The authors provide a wonderful index. They are meticulous in documenting how Establishment politicians and militarists are recreating the Red Scare witch-hunt of the 40s-50s. One of numerous ironies is that its early advocates were Republican Party hawks such as Senator Joe McCarthy and his chief aide Roy Cohn. The right-wing fanatic Cohn was also a key player in the murder of the heroes Ethel and Julius Rosenberg. Then he became a loyal friend and lawyer of Donald Trump.

This “gay homophobe, the anti-Semitic Jew, the self-serving, self-loathing one-time chief counsel and henchman of red-baiting Senator Joe McCarthy of 1950s infamy…got Trump his tax breaks for Trump Tower. ‘Donald calls me 15 to 20 times a day,’ Cohn said in 1980 to reporter Marie Brenner,” so wrote Michael Kruse for Politico Magazine.

Today, the loudest of new Red Scare proponents are Democratic Party spokespeople and their comrades in the military, the Deep State and the media. Repeating history as a farce, the rekindled Cold War atmosphere makes those who explain Putin’s truly benign motives are subjected to neo-McCarthyite attacks.

The one bone I must pick with the authors is their placement of Bernie Sanders in the same category with protestors against this new Cold War scenario. They write:

As the Bernie Sanders campaign, Occupy Wall Street, and spinoffs like the Democracy Spring movement have reminded us, the priorities of US government elites in both the Republican and Democratic parties are not the same as those of the public at large.

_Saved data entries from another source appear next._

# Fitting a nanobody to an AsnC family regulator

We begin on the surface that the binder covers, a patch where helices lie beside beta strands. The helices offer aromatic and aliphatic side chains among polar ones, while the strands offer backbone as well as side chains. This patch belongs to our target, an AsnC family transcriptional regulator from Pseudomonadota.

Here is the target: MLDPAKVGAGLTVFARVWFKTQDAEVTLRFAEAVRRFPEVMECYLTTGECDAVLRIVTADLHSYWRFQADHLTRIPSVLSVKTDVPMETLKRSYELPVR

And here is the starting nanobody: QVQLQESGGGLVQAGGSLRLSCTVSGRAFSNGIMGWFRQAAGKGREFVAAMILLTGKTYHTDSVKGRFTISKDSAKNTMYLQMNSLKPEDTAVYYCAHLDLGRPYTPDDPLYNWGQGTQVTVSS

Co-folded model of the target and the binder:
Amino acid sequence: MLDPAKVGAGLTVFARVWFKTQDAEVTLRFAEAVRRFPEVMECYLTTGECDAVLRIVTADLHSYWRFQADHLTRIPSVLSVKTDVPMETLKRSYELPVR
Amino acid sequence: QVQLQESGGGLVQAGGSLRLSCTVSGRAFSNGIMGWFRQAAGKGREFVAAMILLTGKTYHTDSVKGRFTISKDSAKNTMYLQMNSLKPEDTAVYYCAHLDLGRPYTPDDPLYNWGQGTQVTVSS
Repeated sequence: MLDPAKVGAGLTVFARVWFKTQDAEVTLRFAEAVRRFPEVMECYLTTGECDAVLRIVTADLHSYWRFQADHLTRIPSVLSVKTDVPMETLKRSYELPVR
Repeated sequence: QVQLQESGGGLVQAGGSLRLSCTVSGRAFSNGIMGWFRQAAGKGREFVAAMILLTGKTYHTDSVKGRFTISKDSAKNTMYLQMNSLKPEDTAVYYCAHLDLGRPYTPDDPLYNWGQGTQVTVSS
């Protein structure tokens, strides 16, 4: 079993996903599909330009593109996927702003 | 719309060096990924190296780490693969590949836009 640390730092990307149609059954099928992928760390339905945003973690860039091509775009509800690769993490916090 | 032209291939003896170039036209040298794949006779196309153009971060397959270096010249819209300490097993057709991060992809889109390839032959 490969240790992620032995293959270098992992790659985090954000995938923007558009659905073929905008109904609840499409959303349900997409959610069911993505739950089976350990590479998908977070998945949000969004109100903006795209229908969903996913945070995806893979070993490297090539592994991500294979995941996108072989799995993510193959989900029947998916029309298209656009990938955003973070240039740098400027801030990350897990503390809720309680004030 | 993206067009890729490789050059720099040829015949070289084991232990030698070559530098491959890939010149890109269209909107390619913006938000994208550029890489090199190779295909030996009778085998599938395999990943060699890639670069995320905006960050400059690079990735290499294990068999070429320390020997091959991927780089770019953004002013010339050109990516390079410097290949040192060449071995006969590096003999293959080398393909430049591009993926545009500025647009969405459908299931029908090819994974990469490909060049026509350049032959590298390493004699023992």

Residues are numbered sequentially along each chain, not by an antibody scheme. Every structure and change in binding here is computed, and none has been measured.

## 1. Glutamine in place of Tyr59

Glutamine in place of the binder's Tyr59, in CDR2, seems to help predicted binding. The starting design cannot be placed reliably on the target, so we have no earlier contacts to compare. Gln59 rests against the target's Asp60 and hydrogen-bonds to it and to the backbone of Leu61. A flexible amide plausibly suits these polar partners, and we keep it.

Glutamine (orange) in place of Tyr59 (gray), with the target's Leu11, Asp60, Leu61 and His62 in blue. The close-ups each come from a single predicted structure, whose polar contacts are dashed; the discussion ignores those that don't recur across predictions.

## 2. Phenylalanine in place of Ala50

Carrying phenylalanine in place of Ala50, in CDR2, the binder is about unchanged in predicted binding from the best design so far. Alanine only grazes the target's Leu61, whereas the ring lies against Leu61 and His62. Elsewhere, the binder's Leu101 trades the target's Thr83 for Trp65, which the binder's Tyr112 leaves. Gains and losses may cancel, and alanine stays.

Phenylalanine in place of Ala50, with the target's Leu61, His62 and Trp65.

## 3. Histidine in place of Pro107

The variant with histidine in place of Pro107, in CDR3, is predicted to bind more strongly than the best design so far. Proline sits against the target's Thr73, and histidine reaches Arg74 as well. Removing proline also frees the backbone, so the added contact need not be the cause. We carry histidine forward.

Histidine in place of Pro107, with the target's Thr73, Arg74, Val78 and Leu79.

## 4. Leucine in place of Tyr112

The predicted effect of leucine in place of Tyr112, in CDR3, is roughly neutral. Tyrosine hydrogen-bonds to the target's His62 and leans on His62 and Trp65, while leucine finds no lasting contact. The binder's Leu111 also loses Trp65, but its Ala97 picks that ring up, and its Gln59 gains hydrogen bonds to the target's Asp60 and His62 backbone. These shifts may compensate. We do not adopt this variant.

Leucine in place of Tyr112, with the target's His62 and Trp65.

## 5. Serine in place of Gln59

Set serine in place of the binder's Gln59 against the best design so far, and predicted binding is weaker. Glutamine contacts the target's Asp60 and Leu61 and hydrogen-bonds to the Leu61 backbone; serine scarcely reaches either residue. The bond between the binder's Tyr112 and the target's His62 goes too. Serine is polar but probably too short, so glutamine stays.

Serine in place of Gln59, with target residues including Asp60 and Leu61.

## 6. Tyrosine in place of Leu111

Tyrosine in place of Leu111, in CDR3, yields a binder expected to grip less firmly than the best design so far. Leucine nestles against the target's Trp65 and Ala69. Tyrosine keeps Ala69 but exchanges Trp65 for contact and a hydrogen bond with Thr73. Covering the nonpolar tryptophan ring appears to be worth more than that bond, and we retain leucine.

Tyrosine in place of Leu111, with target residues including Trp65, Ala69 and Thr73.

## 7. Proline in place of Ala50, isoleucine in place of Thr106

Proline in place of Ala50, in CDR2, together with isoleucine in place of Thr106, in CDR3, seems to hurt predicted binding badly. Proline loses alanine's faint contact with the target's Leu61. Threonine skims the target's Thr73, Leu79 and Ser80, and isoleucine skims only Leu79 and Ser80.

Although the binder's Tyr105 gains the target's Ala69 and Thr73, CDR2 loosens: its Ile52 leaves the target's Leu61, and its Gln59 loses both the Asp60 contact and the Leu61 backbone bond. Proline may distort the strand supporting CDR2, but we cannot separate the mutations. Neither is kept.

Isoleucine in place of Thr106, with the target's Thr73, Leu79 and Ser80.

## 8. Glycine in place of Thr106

Greedy, ideologically driven plutocrats want open markets, control of world resources, and access to military bases that could enable the extension of corporate interests, power, and U.S. hegemony. The public at large wants peace, security, a healthy environment, and access to good jobs, which plutocratic interests threaten at every turn.

Bernie Sanders, however, is no different than other Cold Warriors. He has backed all the Establishment wars for decades. He only voted against the Iraq war but then voted for funding it. Sanders supports Clinton, the Democratic Party and Russiaphobia. The first priority of every person who wishes to live in a peaceful world with justice and equality is to oppose wars of aggression for domination and profit.

I concur with the authors’ final words:

We believe that our only hope remains the development of a citizens’ campaign for peace and justice along the lines of the anti-Vietnam War movement, one capable of restoring some sanity to our foreign policy. We must do everything in our power to try to stop the new Cold War, which threatens even more damage to humanity than the first one, started by Woodrow Wilson following the Russian Revolution and extended by Harry S. Truman & Co.